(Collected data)

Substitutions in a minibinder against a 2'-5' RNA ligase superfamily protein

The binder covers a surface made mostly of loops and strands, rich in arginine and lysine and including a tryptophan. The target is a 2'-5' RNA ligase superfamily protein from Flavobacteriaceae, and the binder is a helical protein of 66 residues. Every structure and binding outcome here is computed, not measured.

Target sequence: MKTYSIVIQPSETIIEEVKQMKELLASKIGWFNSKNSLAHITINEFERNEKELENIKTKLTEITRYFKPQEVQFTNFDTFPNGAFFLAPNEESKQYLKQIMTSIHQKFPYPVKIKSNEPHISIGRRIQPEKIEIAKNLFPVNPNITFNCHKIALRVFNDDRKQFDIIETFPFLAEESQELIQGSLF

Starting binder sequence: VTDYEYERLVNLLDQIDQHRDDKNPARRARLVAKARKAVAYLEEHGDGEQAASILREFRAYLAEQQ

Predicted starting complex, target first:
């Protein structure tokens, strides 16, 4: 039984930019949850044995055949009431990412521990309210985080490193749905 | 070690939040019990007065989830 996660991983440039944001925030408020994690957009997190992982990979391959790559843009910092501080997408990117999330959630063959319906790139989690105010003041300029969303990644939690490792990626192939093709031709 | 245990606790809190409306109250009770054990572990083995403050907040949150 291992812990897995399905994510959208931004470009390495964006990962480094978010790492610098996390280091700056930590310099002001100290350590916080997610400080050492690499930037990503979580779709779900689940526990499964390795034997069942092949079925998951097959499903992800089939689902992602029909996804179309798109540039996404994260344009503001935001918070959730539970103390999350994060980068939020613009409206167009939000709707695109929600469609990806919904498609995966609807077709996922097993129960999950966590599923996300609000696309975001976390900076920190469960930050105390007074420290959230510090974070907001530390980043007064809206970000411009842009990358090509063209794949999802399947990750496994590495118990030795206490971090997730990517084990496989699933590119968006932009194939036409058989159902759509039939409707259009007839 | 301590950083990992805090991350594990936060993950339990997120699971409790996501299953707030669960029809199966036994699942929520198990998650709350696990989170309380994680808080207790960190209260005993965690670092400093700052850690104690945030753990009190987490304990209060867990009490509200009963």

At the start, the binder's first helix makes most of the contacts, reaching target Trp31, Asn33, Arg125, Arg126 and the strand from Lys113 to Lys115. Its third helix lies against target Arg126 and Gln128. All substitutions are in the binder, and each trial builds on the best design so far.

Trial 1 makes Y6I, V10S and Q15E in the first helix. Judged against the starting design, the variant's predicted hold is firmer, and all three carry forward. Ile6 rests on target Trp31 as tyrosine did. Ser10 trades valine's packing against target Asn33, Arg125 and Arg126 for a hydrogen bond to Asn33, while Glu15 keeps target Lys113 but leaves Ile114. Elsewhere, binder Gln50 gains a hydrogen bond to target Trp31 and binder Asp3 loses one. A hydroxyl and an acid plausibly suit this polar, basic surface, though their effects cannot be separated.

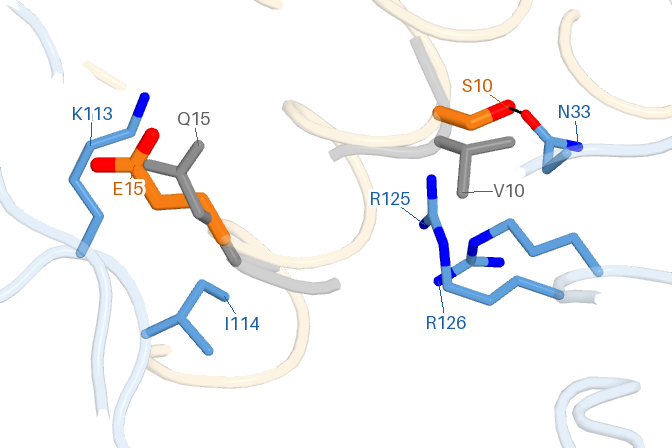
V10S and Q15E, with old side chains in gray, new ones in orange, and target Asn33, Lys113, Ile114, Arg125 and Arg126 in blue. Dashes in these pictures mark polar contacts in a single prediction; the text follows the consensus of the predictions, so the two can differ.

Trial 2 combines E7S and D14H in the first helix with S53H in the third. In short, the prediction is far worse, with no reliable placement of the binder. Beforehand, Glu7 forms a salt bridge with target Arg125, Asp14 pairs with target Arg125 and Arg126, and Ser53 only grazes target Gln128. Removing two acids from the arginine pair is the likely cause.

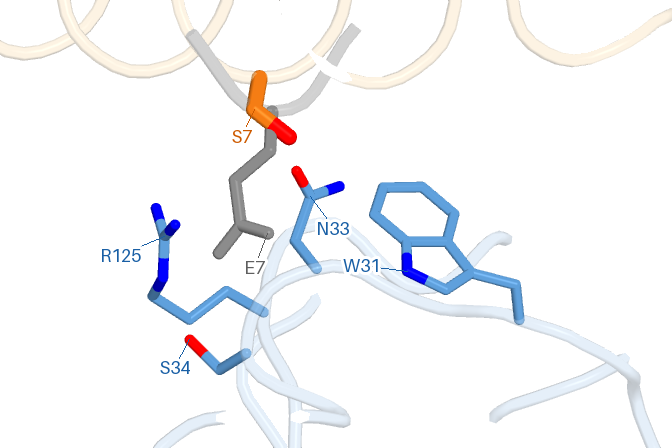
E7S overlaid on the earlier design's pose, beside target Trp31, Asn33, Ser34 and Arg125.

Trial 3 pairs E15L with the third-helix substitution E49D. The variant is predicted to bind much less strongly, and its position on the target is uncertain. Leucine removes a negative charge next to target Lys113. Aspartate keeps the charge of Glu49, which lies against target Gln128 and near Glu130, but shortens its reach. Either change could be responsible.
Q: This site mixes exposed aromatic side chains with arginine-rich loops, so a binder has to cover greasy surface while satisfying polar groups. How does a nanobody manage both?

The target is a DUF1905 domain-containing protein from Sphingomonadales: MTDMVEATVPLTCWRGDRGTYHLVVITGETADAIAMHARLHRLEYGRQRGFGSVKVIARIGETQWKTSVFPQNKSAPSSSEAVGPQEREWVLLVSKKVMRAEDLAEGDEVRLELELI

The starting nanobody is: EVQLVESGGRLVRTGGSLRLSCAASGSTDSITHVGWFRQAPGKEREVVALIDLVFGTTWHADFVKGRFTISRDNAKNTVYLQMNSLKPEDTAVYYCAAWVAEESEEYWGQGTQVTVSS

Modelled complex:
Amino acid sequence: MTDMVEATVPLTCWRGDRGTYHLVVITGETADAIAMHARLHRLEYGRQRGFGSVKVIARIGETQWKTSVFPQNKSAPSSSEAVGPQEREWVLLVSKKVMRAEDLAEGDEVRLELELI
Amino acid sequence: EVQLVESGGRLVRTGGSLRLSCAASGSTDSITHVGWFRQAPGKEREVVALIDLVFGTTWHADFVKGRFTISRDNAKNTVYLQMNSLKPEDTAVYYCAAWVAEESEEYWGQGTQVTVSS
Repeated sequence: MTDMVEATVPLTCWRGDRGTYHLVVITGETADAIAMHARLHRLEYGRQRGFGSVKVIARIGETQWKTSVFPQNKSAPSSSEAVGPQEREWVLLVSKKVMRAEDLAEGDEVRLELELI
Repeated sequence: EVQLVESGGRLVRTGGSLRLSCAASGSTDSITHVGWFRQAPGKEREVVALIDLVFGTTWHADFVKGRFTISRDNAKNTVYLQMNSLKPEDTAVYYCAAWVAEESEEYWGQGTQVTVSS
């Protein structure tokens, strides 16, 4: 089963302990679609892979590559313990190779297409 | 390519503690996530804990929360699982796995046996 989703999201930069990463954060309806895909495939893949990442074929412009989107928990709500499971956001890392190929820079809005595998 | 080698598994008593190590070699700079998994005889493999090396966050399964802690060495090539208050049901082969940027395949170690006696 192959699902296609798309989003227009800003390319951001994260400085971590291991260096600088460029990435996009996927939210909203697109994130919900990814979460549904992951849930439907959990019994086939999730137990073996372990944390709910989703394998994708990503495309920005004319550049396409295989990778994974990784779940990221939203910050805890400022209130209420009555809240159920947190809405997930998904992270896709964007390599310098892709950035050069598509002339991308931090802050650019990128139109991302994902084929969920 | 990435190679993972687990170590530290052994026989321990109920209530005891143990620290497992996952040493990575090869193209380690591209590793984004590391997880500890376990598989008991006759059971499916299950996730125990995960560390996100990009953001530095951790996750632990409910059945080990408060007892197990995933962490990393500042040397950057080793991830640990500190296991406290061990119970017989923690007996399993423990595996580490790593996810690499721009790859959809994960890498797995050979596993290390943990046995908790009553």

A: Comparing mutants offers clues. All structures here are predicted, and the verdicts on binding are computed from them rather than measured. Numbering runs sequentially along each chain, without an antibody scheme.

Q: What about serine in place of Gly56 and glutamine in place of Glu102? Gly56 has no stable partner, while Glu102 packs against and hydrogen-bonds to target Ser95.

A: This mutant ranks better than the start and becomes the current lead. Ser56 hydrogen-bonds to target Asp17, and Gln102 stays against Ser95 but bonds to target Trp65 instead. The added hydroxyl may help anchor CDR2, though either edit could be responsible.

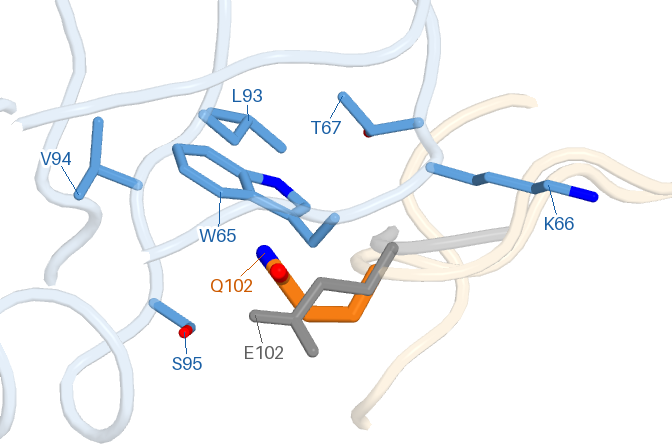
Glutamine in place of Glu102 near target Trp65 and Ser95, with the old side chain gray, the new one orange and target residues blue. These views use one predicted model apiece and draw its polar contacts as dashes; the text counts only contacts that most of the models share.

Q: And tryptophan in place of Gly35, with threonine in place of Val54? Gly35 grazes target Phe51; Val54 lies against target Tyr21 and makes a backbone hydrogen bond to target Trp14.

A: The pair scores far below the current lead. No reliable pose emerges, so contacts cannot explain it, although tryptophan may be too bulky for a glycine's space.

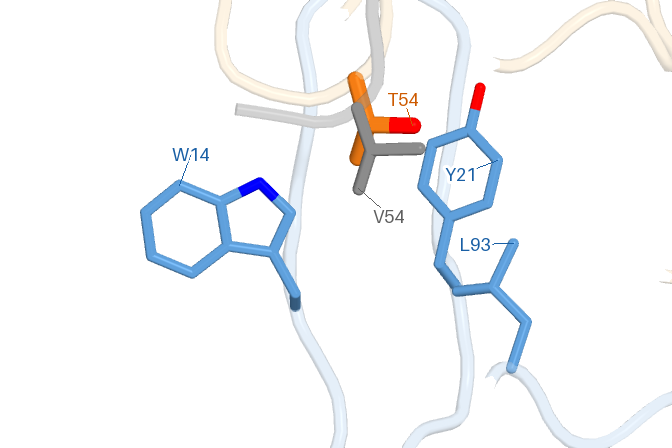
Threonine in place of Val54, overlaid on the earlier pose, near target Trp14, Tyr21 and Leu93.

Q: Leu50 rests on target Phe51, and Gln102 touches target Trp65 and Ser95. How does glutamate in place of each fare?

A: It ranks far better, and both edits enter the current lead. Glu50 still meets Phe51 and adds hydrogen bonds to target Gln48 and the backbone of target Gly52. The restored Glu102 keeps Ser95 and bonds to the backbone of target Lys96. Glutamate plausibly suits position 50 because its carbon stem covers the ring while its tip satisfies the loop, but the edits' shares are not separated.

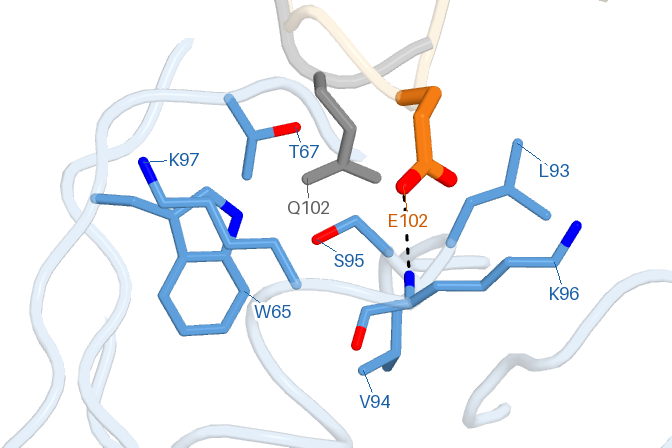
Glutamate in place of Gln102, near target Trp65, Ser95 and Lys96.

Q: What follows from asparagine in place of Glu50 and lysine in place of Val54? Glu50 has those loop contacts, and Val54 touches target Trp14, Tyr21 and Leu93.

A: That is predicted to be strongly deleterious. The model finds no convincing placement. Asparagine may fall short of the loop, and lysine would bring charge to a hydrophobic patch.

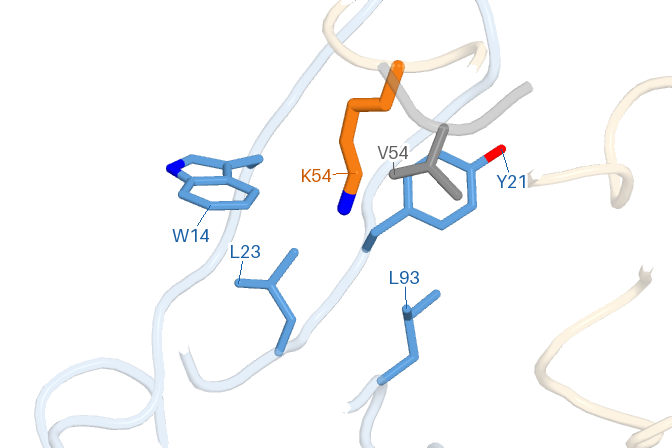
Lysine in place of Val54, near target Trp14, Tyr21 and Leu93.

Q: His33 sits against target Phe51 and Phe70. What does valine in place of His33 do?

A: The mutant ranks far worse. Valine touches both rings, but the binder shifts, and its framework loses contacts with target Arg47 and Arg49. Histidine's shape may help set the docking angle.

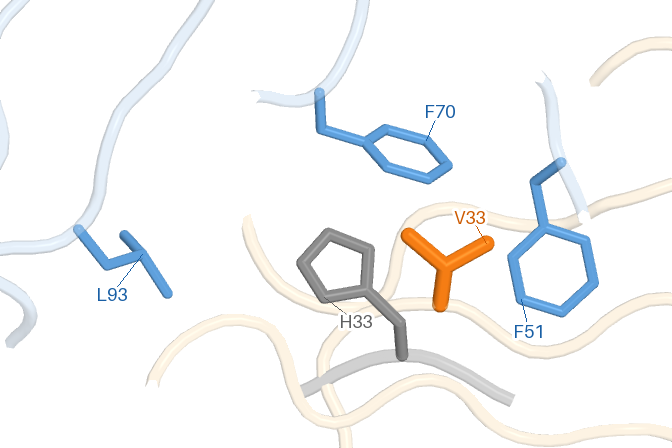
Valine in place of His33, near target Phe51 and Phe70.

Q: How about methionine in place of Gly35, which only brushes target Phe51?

Work item →
Above are records with pictures. Reproduce exactly only the lines from the line with "Q: What about" through the line with "Glutamine in place of Glu102 near", both ends included, and leave the pictures out.

Task output →
Q: What about serine in place of Gly56 and glutamine in place of Glu102? Gly56 has no stable partner, while Glu102 packs against and hydrogen-bonds to target Ser95.

A: This mutant ranks better than the start and becomes the current lead. Ser56 hydrogen-bonds to target Asp17, and Gln102 stays against Ser95 but bonds to target Trp65 instead. The added hydroxyl may help anchor CDR2, though either edit could be responsible.

Glutamine in place of Glu102 near target Trp65 and Ser95, with the old side chain gray, the new one orange and target residues blue. These views use one predicted model apiece and draw its polar contacts as dashes; the text counts only contacts that most of the models share.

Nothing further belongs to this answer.